(Given information)

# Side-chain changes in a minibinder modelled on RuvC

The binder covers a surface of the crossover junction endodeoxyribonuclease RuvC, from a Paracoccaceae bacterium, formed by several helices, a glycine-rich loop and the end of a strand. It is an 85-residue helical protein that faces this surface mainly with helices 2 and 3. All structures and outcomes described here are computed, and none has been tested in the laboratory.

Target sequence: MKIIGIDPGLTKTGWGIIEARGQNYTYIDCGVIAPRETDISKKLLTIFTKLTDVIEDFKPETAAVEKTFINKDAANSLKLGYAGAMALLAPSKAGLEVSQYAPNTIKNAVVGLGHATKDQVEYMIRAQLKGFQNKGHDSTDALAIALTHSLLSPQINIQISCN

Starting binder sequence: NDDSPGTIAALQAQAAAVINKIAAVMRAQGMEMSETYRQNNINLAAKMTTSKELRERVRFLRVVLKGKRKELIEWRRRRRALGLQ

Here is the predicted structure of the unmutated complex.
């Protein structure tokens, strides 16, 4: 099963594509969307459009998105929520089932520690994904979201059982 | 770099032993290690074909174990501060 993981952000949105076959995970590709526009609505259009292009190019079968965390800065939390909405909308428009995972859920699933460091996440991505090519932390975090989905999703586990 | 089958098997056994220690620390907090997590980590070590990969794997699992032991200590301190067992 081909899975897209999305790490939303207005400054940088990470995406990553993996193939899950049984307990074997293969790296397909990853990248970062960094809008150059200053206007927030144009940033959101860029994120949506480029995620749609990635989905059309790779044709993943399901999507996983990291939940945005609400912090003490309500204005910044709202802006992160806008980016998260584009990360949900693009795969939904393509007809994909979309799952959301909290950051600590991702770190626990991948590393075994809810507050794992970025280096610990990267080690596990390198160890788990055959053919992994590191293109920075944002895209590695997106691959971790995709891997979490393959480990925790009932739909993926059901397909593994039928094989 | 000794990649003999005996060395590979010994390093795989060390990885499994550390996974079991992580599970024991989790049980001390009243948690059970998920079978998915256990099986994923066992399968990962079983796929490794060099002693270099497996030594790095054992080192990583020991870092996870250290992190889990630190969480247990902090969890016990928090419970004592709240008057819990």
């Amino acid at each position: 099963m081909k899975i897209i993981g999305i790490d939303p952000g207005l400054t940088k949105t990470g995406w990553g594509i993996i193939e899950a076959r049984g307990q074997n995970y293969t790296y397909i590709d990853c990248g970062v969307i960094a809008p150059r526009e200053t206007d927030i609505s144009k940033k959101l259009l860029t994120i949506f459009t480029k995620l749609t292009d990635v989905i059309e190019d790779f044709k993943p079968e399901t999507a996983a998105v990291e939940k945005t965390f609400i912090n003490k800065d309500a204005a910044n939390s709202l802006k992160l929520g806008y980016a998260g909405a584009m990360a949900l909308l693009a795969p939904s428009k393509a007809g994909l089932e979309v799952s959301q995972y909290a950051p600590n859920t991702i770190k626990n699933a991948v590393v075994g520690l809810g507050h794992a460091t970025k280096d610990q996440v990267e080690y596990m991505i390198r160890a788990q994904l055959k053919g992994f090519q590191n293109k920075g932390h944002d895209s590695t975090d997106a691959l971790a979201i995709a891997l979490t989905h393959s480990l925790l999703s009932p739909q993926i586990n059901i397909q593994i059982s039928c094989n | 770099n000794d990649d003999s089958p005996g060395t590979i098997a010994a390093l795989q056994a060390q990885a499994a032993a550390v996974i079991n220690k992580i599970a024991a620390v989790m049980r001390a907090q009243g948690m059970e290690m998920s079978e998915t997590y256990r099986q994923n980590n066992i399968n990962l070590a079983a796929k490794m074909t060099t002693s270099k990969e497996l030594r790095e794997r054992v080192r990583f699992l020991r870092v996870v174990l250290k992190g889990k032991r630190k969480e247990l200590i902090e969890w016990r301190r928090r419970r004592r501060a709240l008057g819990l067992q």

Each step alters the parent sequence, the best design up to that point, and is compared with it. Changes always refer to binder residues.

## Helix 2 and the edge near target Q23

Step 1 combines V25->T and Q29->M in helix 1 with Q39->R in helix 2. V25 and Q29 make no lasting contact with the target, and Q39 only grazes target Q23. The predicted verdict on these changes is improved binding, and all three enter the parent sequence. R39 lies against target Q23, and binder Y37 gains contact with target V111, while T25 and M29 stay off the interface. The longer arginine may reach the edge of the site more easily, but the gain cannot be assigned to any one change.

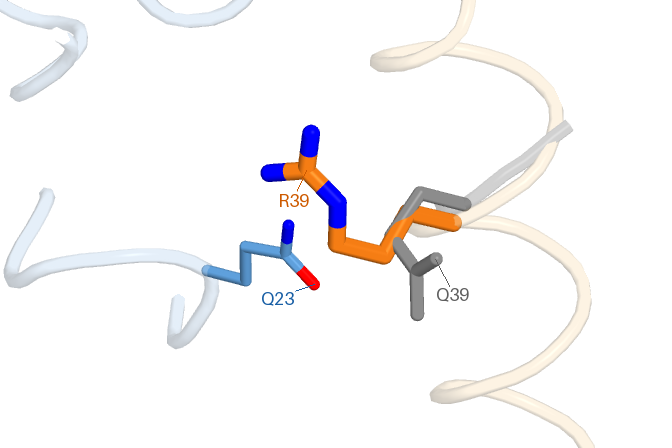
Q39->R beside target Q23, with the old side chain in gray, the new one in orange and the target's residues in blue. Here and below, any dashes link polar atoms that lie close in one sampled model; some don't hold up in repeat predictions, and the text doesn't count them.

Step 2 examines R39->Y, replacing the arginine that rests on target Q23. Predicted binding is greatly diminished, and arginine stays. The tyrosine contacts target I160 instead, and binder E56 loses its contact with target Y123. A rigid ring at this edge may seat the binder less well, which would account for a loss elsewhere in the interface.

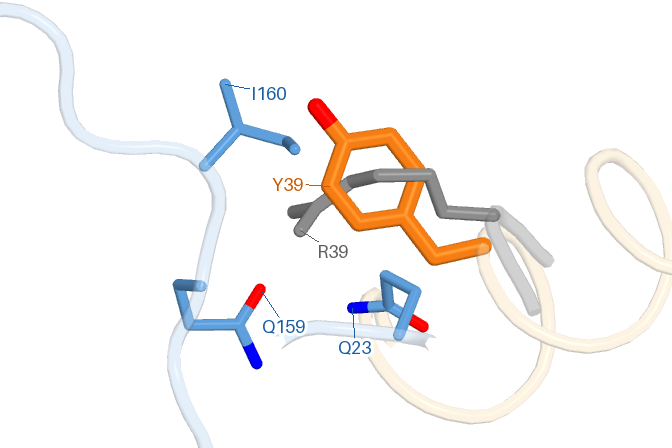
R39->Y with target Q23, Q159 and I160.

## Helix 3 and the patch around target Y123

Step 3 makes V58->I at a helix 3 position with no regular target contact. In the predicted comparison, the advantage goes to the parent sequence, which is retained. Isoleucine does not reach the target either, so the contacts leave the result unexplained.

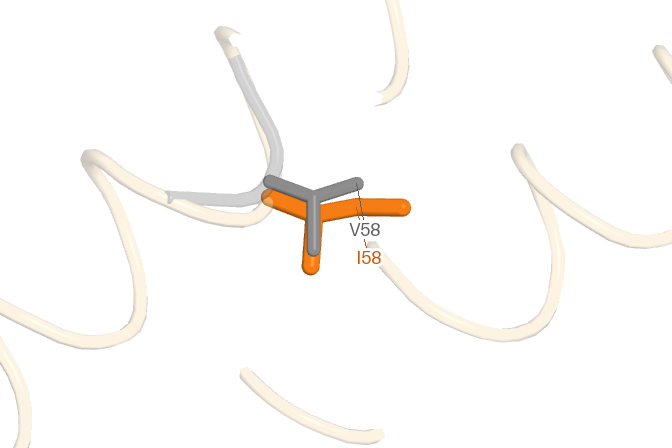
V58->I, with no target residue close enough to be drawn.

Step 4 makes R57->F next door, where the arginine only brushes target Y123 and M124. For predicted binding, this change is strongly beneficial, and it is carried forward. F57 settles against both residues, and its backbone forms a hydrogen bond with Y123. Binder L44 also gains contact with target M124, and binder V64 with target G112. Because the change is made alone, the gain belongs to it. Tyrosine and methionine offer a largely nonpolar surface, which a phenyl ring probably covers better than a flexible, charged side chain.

(End Given information)

Aim of the task: Using the records above, work out how many lines hold the string "RuvC"; answer with that number alone.

Answer box: 2